On the Planar Split Thickness of Graphs

TL;DR

This paper studies the minimal number of vertex splits needed to convert various classes of graphs into planar graphs, providing complexity results and approximation algorithms relevant to graph drawing applications.

Contribution

It introduces the concept of planar split thickness, analyzes it for specific graph classes, and establishes NP-hardness and approximation results for recognizing and computing this parameter.

Findings

NP-hardness of recognizing 2-splittable planar graphs

Constant-factor approximation for planar split thickness

Linear-time verification for bounded treewidth graphs

Abstract

Motivated by applications in graph drawing and information visualization, we examine the planar split thickness of a graph, that is, the smallest $k$ such that the graph is $k$-splittable into a planar graph. A $k$-split operation substitutes a vertex $v$ by at most $k$ new vertices such that each neighbor of $v$ is connected to at least one of the new vertices.

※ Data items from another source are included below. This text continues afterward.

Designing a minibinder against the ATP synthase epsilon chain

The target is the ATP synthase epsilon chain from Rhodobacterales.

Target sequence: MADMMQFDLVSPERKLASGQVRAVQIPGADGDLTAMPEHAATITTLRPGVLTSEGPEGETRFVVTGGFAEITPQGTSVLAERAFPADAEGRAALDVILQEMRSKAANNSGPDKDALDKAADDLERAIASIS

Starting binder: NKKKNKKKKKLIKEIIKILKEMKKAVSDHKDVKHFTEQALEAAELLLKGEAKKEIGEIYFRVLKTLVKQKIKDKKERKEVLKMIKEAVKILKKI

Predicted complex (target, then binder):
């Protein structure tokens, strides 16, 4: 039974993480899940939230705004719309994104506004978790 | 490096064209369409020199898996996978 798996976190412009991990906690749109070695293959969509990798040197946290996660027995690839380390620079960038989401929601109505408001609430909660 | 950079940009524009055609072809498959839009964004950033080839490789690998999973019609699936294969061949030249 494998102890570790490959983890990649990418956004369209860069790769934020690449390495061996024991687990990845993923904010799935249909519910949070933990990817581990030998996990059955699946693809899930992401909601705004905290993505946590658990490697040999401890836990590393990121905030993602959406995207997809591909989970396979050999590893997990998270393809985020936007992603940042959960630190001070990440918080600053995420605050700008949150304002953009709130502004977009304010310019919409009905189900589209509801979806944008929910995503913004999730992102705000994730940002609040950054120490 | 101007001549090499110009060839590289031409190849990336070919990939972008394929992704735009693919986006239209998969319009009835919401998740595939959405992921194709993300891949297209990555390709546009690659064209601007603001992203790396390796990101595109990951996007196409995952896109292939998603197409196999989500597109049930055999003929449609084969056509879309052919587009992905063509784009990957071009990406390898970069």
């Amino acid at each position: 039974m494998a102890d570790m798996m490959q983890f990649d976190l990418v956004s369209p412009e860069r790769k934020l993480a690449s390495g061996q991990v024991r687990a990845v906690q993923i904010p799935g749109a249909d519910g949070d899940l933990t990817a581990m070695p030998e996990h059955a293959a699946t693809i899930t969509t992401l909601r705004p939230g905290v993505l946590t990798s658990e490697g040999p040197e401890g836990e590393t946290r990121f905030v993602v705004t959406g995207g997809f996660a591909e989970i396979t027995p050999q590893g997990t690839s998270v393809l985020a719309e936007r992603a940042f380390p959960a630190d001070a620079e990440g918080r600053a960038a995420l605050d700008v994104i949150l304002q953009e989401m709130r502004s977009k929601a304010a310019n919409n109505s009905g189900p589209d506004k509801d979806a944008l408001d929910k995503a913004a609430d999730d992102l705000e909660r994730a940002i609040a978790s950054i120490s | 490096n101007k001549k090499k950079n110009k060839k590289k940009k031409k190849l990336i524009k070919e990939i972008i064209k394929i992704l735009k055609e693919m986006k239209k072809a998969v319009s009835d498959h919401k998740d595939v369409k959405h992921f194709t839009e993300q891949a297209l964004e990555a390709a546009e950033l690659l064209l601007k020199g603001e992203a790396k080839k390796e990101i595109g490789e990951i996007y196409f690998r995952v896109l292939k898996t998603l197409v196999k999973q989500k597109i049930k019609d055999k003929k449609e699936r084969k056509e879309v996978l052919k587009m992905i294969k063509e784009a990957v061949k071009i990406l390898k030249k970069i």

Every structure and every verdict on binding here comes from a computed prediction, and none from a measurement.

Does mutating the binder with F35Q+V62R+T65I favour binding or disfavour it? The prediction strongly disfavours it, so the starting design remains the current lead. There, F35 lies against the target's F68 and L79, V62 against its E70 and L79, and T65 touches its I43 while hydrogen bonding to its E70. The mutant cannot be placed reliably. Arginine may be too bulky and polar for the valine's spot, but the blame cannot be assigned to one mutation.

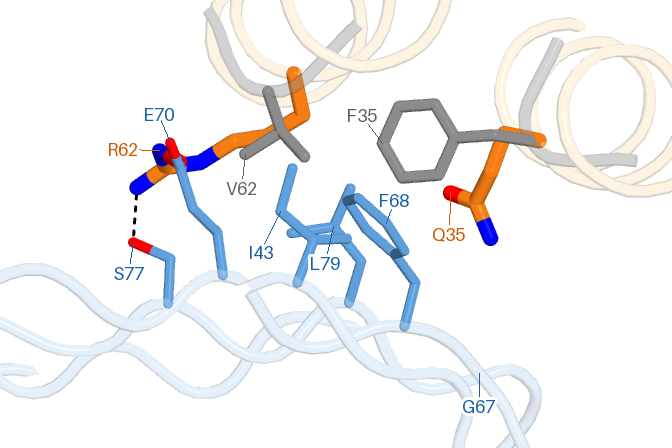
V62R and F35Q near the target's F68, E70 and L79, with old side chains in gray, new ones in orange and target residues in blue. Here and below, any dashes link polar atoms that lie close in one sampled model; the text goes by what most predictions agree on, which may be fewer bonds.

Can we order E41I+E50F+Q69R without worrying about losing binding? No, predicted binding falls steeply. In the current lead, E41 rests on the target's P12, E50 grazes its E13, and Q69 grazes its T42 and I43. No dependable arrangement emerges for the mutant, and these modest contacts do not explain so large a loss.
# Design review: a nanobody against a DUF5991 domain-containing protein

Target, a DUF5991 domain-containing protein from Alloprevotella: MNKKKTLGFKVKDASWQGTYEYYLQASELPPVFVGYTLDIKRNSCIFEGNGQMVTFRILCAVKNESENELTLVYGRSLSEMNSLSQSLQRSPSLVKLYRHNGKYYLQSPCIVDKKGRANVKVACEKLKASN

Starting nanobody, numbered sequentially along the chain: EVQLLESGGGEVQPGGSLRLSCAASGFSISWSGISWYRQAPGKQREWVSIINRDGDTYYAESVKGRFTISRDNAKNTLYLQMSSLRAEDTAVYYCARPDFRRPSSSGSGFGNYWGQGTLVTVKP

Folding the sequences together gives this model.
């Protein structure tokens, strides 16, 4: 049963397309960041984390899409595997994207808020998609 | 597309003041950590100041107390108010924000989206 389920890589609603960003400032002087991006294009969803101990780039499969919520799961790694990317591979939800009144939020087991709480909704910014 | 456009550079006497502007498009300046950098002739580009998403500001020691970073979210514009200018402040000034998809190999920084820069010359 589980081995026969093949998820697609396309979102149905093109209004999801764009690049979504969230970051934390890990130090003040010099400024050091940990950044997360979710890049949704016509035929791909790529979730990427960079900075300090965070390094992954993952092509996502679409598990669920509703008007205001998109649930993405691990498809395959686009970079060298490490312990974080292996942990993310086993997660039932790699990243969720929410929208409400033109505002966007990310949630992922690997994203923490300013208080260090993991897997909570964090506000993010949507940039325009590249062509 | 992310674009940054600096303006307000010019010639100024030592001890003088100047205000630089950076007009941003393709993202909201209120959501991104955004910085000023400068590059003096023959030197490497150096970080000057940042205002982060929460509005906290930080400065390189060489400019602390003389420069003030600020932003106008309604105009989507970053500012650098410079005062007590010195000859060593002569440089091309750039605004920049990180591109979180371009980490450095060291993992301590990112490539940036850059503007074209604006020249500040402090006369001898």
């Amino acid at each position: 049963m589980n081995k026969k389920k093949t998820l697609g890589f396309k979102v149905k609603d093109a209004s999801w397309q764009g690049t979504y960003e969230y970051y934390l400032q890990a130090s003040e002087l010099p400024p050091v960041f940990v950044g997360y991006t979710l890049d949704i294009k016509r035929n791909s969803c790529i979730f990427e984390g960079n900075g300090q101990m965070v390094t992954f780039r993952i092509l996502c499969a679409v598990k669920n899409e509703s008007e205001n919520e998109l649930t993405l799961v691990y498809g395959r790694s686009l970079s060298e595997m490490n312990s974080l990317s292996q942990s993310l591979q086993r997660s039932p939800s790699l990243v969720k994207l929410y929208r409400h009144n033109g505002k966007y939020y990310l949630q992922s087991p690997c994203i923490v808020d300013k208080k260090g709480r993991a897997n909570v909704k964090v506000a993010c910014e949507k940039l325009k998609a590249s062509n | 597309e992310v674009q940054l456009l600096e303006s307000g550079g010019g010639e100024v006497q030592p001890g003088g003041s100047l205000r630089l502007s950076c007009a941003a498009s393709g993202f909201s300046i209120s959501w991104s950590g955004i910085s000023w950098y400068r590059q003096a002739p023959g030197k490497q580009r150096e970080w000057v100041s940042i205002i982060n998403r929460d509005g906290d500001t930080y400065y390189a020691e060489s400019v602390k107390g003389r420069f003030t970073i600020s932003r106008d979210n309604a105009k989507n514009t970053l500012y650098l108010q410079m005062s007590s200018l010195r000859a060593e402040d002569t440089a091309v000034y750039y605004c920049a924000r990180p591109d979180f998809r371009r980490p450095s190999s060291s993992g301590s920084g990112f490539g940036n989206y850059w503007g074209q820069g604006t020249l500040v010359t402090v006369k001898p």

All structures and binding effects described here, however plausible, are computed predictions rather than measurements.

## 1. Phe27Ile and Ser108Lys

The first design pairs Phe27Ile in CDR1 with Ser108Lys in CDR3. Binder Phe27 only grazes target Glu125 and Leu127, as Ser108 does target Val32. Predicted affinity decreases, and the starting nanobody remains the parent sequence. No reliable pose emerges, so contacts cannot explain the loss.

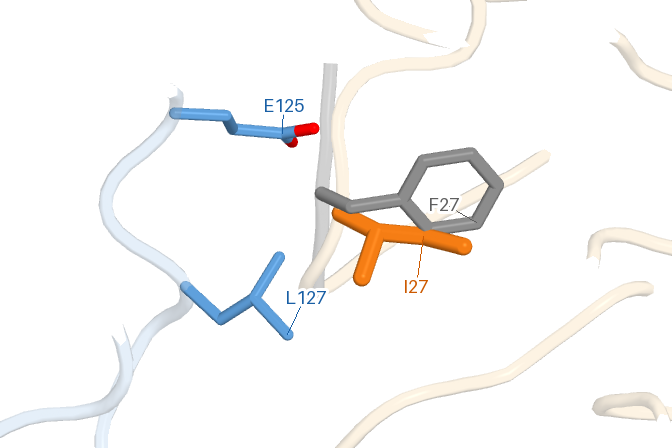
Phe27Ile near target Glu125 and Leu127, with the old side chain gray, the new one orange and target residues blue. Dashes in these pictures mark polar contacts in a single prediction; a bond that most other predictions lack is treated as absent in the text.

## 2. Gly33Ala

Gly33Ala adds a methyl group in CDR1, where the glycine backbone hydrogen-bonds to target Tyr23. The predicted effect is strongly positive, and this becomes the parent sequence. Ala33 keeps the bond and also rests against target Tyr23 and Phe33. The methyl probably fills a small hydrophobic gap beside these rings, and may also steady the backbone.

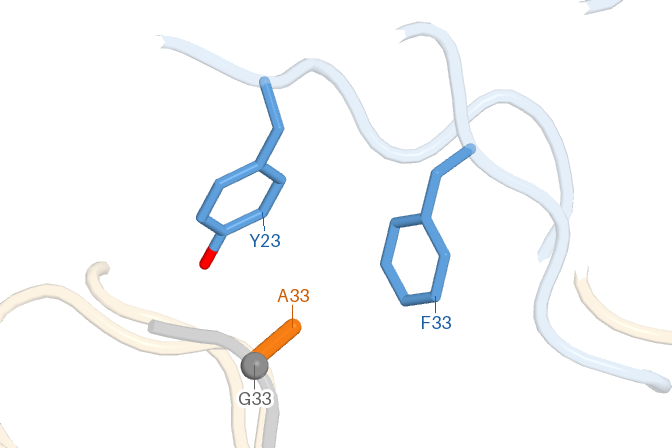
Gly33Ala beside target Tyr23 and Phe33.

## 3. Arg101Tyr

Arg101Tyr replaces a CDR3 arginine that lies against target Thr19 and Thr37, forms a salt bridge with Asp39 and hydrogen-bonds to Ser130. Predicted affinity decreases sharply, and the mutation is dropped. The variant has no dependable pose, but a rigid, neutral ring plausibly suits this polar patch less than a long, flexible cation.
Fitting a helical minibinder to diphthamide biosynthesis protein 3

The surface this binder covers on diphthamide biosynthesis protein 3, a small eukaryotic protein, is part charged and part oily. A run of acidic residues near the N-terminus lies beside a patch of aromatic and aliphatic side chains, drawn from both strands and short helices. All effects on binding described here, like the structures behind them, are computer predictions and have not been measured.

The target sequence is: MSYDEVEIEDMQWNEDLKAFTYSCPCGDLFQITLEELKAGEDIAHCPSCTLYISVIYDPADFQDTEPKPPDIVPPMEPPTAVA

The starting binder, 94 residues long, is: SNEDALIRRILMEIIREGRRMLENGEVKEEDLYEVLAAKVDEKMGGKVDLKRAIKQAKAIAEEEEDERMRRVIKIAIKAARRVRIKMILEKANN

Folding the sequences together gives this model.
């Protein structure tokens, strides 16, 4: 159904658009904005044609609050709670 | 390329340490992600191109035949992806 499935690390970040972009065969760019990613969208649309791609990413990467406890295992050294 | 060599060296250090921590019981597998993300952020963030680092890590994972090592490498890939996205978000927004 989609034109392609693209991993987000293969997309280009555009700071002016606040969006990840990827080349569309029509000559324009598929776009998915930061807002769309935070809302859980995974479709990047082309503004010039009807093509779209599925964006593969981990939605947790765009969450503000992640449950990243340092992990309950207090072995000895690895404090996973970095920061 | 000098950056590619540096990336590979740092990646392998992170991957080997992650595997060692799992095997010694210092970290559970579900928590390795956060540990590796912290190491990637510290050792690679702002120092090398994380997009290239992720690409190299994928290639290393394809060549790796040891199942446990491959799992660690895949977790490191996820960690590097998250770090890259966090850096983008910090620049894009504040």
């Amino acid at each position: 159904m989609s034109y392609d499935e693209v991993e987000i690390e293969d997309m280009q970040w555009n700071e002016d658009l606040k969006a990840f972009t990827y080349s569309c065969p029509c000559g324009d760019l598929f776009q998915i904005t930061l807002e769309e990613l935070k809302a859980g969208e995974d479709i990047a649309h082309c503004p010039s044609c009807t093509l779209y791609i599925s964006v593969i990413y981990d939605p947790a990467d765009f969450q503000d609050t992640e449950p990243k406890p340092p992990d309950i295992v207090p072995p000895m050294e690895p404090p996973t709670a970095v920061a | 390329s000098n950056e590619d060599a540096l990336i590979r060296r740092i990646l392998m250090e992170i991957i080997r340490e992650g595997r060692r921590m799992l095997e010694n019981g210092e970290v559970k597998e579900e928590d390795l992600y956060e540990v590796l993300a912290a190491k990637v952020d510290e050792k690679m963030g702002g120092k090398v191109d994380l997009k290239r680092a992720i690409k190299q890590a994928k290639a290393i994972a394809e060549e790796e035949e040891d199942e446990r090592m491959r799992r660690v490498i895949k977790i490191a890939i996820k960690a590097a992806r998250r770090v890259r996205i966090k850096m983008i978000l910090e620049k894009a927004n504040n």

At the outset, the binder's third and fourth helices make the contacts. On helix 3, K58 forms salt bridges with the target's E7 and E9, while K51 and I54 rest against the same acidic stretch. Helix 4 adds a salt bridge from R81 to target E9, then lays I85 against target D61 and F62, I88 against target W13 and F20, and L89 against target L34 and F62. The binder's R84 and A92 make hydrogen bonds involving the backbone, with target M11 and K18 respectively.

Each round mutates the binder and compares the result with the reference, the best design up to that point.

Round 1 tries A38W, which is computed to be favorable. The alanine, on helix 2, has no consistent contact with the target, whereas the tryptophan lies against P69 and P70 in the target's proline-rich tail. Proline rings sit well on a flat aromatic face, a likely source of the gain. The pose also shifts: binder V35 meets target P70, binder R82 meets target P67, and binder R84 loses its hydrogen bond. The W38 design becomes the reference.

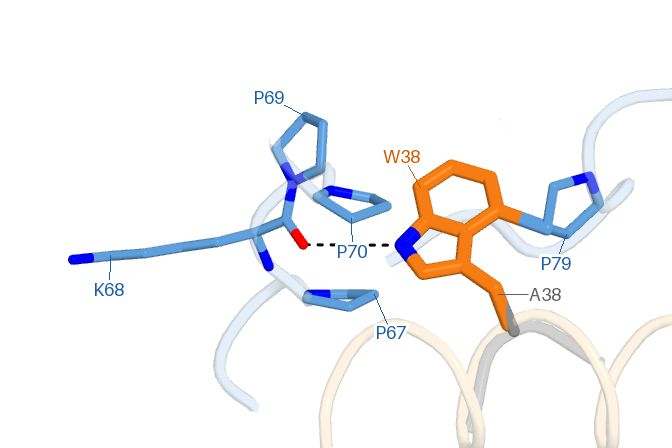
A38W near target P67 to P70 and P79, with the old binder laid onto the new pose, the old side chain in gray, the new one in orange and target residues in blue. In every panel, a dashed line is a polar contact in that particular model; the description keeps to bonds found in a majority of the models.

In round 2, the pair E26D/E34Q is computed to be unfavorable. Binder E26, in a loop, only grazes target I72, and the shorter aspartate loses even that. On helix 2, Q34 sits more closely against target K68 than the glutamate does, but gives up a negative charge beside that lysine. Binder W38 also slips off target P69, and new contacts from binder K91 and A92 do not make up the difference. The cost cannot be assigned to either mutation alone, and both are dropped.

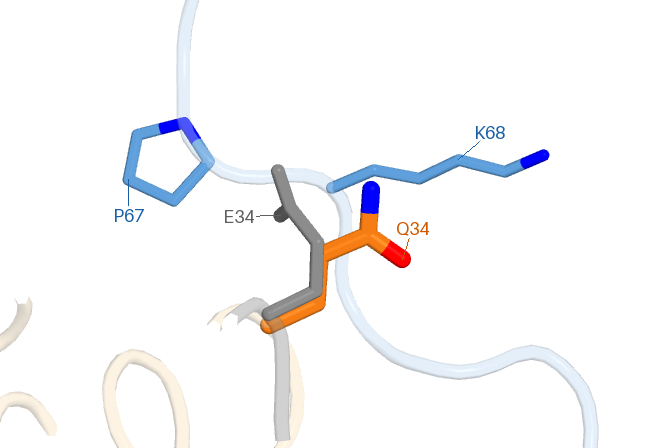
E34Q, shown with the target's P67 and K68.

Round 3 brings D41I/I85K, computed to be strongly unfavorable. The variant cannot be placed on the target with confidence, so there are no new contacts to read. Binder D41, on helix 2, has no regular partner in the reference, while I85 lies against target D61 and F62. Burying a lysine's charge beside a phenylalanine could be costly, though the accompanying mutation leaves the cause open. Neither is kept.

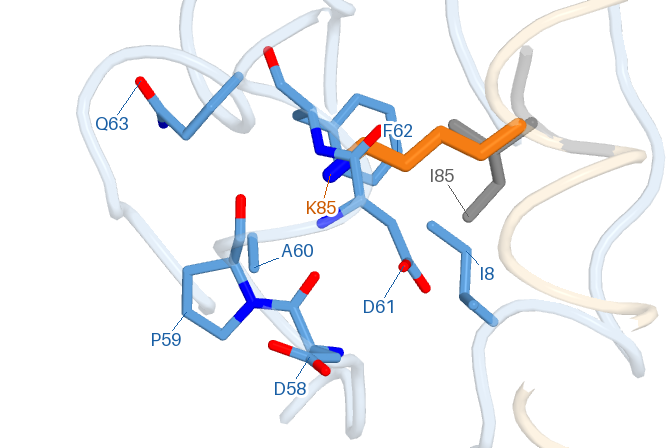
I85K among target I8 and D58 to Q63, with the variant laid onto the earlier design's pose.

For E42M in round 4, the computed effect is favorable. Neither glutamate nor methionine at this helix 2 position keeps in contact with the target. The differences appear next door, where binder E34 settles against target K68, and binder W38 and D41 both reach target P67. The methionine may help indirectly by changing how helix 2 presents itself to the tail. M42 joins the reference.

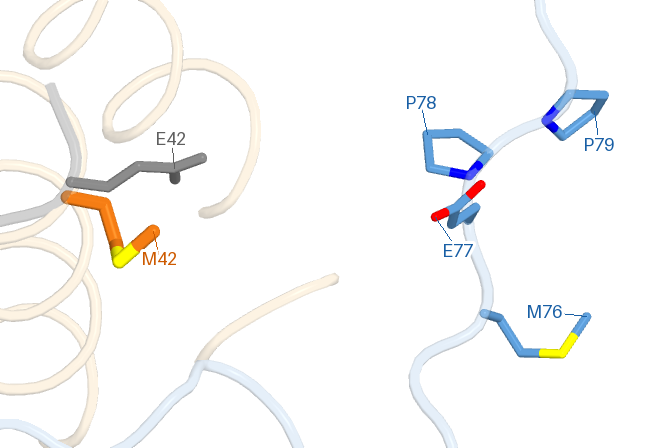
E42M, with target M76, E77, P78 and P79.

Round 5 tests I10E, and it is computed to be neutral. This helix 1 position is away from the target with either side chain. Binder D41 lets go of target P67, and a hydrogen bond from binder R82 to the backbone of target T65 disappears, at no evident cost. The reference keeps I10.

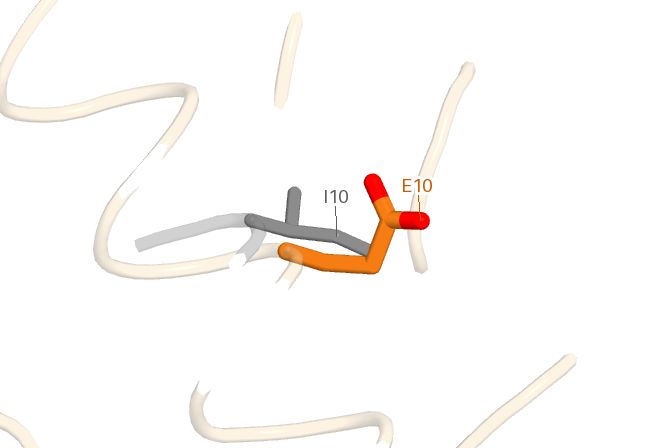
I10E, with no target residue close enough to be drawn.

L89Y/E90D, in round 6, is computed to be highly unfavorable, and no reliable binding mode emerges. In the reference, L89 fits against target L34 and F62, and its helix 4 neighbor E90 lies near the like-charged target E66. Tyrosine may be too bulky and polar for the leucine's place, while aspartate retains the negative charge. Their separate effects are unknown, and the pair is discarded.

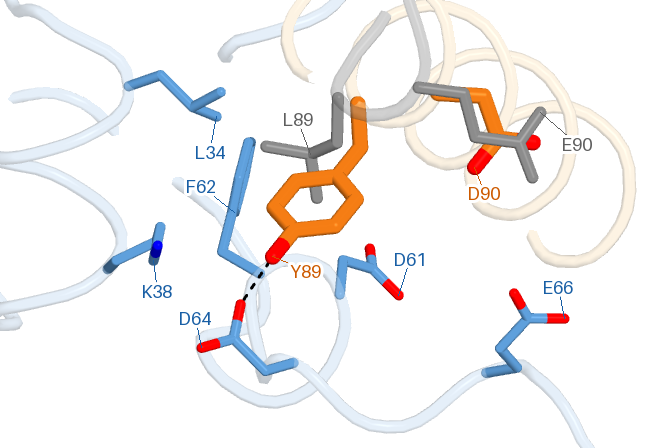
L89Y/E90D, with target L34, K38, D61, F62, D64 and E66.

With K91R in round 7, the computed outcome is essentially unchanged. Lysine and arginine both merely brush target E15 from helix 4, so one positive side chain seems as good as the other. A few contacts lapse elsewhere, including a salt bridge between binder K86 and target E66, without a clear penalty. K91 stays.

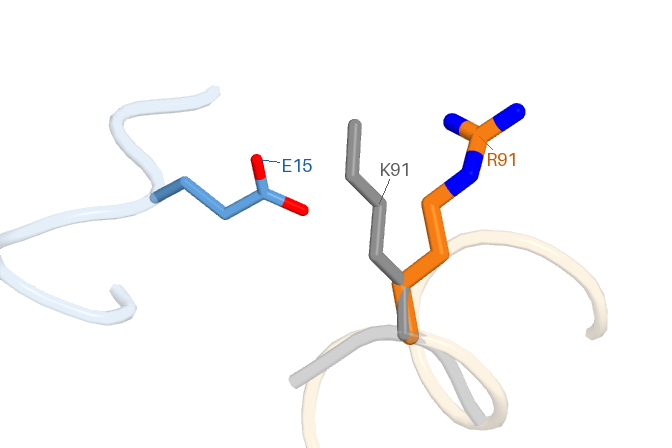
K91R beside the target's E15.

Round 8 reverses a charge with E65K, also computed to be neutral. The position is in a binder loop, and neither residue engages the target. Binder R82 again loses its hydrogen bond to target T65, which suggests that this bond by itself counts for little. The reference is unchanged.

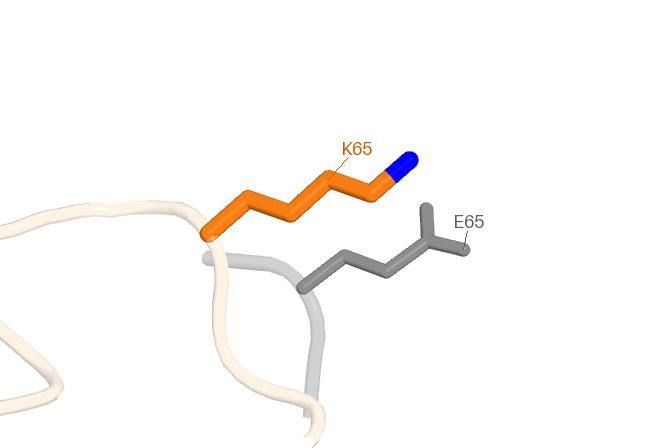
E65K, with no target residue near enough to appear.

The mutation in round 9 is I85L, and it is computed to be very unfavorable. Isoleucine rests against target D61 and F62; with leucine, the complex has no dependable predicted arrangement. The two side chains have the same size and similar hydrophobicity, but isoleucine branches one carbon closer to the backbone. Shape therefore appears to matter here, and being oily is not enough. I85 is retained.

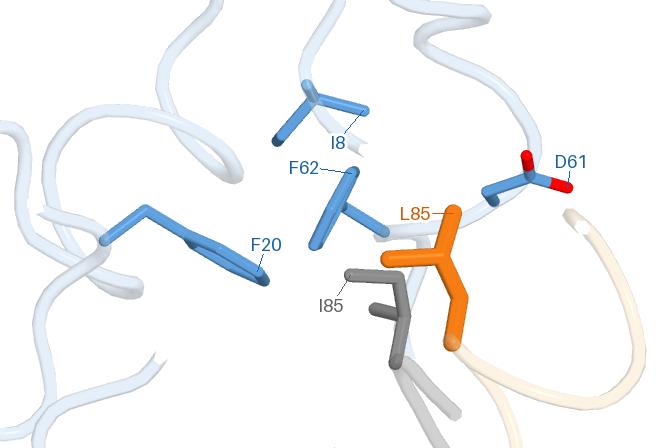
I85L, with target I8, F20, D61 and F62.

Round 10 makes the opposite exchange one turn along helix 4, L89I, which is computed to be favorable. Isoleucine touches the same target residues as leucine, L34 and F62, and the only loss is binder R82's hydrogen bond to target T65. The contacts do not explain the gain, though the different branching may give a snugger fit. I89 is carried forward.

We first examine the planar split thickness of complete graphs, complete bipartite graphs, multipartite graphs, bounded degree graphs, and genus-1 graphs. We then prove that it is NP-hard to recognize graphs that are $2$-splittable into a planar graph, and show that one can approximate the planar split thickness of a graph within a constant factor. If the treewidth is bounded, then we can even verify $k$-splittability in linear time, for a constant $k$.